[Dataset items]

BEGIN

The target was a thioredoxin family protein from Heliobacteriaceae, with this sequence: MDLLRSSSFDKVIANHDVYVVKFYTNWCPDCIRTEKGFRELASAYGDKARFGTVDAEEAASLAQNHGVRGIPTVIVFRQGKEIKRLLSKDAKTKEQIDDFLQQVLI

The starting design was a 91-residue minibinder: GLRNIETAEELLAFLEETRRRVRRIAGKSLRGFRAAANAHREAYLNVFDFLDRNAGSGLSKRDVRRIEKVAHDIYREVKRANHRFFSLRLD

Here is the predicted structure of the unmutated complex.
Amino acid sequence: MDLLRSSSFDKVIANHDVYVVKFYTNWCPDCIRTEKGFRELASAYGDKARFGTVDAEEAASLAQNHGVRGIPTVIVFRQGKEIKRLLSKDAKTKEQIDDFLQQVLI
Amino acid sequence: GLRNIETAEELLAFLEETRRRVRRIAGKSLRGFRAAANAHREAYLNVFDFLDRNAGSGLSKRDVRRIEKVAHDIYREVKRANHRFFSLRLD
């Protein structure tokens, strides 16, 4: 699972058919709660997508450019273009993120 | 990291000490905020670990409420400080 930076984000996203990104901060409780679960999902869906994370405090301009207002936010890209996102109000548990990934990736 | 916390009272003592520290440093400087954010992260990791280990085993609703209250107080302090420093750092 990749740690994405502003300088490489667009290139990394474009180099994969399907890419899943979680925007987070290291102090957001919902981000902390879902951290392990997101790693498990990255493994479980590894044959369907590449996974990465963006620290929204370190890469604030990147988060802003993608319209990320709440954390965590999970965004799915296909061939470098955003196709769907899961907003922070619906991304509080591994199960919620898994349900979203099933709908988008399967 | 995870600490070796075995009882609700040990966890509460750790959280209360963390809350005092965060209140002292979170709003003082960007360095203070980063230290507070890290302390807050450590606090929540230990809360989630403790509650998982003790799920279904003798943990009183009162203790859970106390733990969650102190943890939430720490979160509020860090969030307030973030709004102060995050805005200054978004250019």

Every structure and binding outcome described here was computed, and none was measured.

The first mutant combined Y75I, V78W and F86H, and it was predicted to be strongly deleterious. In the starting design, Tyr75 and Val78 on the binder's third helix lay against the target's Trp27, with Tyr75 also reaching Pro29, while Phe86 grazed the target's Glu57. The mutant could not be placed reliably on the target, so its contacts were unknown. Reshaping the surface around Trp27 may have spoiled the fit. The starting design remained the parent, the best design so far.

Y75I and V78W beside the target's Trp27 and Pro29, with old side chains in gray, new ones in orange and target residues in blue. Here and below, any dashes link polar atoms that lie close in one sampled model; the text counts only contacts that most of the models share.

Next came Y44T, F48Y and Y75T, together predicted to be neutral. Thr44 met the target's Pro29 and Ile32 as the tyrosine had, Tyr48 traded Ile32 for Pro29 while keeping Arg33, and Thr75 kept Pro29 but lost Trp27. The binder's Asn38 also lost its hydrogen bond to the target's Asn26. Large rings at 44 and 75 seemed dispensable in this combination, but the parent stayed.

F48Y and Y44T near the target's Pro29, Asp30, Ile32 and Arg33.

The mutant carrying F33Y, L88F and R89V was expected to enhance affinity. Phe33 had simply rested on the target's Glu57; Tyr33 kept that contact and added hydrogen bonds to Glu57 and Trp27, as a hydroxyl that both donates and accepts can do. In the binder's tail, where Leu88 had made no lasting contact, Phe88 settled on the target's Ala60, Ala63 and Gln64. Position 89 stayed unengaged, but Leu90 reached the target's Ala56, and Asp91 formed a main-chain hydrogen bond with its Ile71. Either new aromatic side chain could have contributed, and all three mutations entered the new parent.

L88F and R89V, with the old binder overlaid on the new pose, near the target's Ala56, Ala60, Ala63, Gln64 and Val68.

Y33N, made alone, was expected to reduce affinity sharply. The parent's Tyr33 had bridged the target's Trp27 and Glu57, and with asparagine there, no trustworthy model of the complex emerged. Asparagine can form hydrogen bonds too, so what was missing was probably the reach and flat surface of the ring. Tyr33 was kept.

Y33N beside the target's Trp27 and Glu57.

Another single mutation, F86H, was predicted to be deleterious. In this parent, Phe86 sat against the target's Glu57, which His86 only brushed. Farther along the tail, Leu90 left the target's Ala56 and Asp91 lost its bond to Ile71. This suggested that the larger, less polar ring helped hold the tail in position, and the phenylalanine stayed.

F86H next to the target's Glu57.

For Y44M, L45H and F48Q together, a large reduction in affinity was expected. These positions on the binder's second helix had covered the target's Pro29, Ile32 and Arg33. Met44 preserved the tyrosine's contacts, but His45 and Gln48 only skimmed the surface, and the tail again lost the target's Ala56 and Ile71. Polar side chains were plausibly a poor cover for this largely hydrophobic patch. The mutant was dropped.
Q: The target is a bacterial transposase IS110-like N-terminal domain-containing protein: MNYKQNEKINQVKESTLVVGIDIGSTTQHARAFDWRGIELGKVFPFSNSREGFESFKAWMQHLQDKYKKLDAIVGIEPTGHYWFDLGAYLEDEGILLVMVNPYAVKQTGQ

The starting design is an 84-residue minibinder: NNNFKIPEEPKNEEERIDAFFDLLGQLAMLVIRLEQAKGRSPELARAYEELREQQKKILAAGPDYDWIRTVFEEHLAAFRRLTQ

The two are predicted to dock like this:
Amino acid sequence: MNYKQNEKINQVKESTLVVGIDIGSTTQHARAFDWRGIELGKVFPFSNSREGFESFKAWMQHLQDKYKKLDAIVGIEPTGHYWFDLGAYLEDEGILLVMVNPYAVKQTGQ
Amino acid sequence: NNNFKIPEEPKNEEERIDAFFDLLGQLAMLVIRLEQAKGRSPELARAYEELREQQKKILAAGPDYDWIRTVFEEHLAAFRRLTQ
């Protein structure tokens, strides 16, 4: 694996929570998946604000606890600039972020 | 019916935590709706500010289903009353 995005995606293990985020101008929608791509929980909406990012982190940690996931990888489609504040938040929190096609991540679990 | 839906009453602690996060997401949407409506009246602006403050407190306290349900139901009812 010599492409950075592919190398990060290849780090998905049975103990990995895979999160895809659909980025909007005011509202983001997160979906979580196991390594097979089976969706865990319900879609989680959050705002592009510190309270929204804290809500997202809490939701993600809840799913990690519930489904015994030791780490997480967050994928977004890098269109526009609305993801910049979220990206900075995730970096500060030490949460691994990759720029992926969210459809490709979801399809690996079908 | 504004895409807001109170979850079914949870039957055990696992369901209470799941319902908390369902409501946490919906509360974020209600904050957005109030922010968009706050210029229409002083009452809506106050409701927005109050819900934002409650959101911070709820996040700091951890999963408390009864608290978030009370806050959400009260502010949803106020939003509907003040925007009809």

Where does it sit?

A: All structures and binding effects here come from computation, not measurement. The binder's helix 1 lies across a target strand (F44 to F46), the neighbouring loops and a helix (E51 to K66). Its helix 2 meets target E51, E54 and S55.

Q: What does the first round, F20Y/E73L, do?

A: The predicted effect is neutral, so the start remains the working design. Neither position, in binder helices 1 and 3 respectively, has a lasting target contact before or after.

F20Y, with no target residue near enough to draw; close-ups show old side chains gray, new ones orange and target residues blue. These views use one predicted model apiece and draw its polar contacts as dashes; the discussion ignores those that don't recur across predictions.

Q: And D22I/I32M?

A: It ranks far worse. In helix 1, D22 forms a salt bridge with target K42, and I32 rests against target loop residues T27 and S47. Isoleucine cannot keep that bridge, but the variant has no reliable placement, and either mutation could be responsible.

END

The lines above should be duplicated exactly.

ANSWER TO THE PROBLEM:
The target was a thioredoxin family protein from Heliobacteriaceae, with this sequence: MDLLRSSSFDKVIANHDVYVVKFYTNWCPDCIRTEKGFRELASAYGDKARFGTVDAEEAASLAQNHGVRGIPTVIVFRQGKEIKRLLSKDAKTKEQIDDFLQQVLI

The starting design was a 91-residue minibinder: GLRNIETAEELLAFLEETRRRVRRIAGKSLRGFRAAANAHREAYLNVFDFLDRNAGSGLSKRDVRRIEKVAHDIYREVKRANHRFFSLRLD

Here is the predicted structure of the unmutated complex.
Amino acid sequence: MDLLRSSSFDKVIANHDVYVVKFYTNWCPDCIRTEKGFRELASAYGDKARFGTVDAEEAASLAQNHGVRGIPTVIVFRQGKEIKRLLSKDAKTKEQIDDFLQQVLI
Amino acid sequence: GLRNIETAEELLAFLEETRRRVRRIAGKSLRGFRAAANAHREAYLNVFDFLDRNAGSGLSKRDVRRIEKVAHDIYREVKRANHRFFSLRLD
């Protein structure tokens, strides 16, 4: 699972058919709660997508450019273009993120 | 990291000490905020670990409420400080 930076984000996203990104901060409780679960999902869906994370405090301009207002936010890209996102109000548990990934990736 | 916390009272003592520290440093400087954010992260990791280990085993609703209250107080302090420093750092 990749740690994405502003300088490489667009290139990394474009180099994969399907890419899943979680925007987070290291102090957001919902981000902390879902951290392990997101790693498990990255493994479980590894044959369907590449996974990465963006620290929204370190890469604030990147988060802003993608319209990320709440954390965590999970965004799915296909061939470098955003196709769907899961907003922070619906991304509080591994199960919620898994349900979203099933709908988008399967 | 995870600490070796075995009882609700040990966890509460750790959280209360963390809350005092965060209140002292979170709003003082960007360095203070980063230290507070890290302390807050450590606090929540230990809360989630403790509650998982003790799920279904003798943990009183009162203790859970106390733990969650102190943890939430720490979160509020860090969030307030973030709004102060995050805005200054978004250019």

Every structure and binding outcome described here was computed, and none was measured.

The first mutant combined Y75I, V78W and F86H, and it was predicted to be strongly deleterious. In the starting design, Tyr75 and Val78 on the binder's third helix lay against the target's Trp27, with Tyr75 also reaching Pro29, while Phe86 grazed the target's Glu57. The mutant could not be placed reliably on the target, so its contacts were unknown. Reshaping the surface around Trp27 may have spoiled the fit. The starting design remained the parent, the best design so far.

Y75I and V78W beside the target's Trp27 and Pro29, with old side chains in gray, new ones in orange and target residues in blue. Here and below, any dashes link polar atoms that lie close in one sampled model; the text counts only contacts that most of the models share.

Next came Y44T, F48Y and Y75T, together predicted to be neutral. Thr44 met the target's Pro29 and Ile32 as the tyrosine had, Tyr48 traded Ile32 for Pro29 while keeping Arg33, and Thr75 kept Pro29 but lost Trp27. The binder's Asn38 also lost its hydrogen bond to the target's Asn26. Large rings at 44 and 75 seemed dispensable in this combination, but the parent stayed.

F48Y and Y44T near the target's Pro29, Asp30, Ile32 and Arg33.

The mutant carrying F33Y, L88F and R89V was expected to enhance affinity. Phe33 had simply rested on the target's Glu57; Tyr33 kept that contact and added hydrogen bonds to Glu57 and Trp27, as a hydroxyl that both donates and accepts can do. In the binder's tail, where Leu88 had made no lasting contact, Phe88 settled on the target's Ala60, Ala63 and Gln64. Position 89 stayed unengaged, but Leu90 reached the target's Ala56, and Asp91 formed a main-chain hydrogen bond with its Ile71. Either new aromatic side chain could have contributed, and all three mutations entered the new parent.

L88F and R89V, with the old binder overlaid on the new pose, near the target's Ala56, Ala60, Ala63, Gln64 and Val68.

Y33N, made alone, was expected to reduce affinity sharply. The parent's Tyr33 had bridged the target's Trp27 and Glu57, and with asparagine there, no trustworthy model of the complex emerged. Asparagine can form hydrogen bonds too, so what was missing was probably the reach and flat surface of the ring. Tyr33 was kept.

Y33N beside the target's Trp27 and Glu57.

Another single mutation, F86H, was predicted to be deleterious. In this parent, Phe86 sat against the target's Glu57, which His86 only brushed. Farther along the tail, Leu90 left the target's Ala56 and Asp91 lost its bond to Ile71. This suggested that the larger, less polar ring helped hold the tail in position, and the phenylalanine stayed.

F86H next to the target's Glu57.

For Y44M, L45H and F48Q together, a large reduction in affinity was expected. These positions on the binder's second helix had covered the target's Pro29, Ile32 and Arg33. Met44 preserved the tyrosine's contacts, but His45 and Gln48 only skimmed the surface, and the tail again lost the target's Ala56 and Ile71. Polar side chains were plausibly a poor cover for this largely hydrophobic patch. The mutant was dropped.
Q: The target is a bacterial transposase IS110-like N-terminal domain-containing protein: MNYKQNEKINQVKESTLVVGIDIGSTTQHARAFDWRGIELGKVFPFSNSREGFESFKAWMQHLQDKYKKLDAIVGIEPTGHYWFDLGAYLEDEGILLVMVNPYAVKQTGQ

The starting design is an 84-residue minibinder: NNNFKIPEEPKNEEERIDAFFDLLGQLAMLVIRLEQAKGRSPELARAYEELREQQKKILAAGPDYDWIRTVFEEHLAAFRRLTQ

The two are predicted to dock like this:
Amino acid sequence: MNYKQNEKINQVKESTLVVGIDIGSTTQHARAFDWRGIELGKVFPFSNSREGFESFKAWMQHLQDKYKKLDAIVGIEPTGHYWFDLGAYLEDEGILLVMVNPYAVKQTGQ
Amino acid sequence: NNNFKIPEEPKNEEERIDAFFDLLGQLAMLVIRLEQAKGRSPELARAYEELREQQKKILAAGPDYDWIRTVFEEHLAAFRRLTQ
């Protein structure tokens, strides 16, 4: 694996929570998946604000606890600039972020 | 019916935590709706500010289903009353 995005995606293990985020101008929608791509929980909406990012982190940690996931990888489609504040938040929190096609991540679990 | 839906009453602690996060997401949407409506009246602006403050407190306290349900139901009812 010599492409950075592919190398990060290849780090998905049975103990990995895979999160895809659909980025909007005011509202983001997160979906979580196991390594097979089976969706865990319900879609989680959050705002592009510190309270929204804290809500997202809490939701993600809840799913990690519930489904015994030791780490997480967050994928977004890098269109526009609305993801910049979220990206900075995730970096500060030490949460691994990759720029992926969210459809490709979801399809690996079908 | 504004895409807001109170979850079914949870039957055990696992369901209470799941319902908390369902409501946490919906509360974020209600904050957005109030922010968009706050210029229409002083009452809506106050409701927005109050819900934002409650959101911070709820996040700091951890999963408390009864608290978030009370806050959400009260502010949803106020939003509907003040925007009809």

Where does it sit?

A: All structures and binding effects here come from computation, not measurement. The binder's helix 1 lies across a target strand (F44 to F46), the neighbouring loops and a helix (E51 to K66). Its helix 2 meets target E51, E54 and S55.

Q: What does the first round, F20Y/E73L, do?

A: The predicted effect is neutral, so the start remains the working design. Neither position, in binder helices 1 and 3 respectively, has a lasting target contact before or after.

F20Y, with no target residue near enough to draw; close-ups show old side chains gray, new ones orange and target residues blue. These views use one predicted model apiece and draw its polar contacts as dashes; the discussion ignores those that don't recur across predictions.

Q: And D22I/I32M?

A: It ranks far worse. In helix 1, D22 forms a salt bridge with target K42, and I32 rests against target loop residues T27 and S47. Isoleucine cannot keep that bridge, but the variant has no reliable placement, and either mutation could be responsible.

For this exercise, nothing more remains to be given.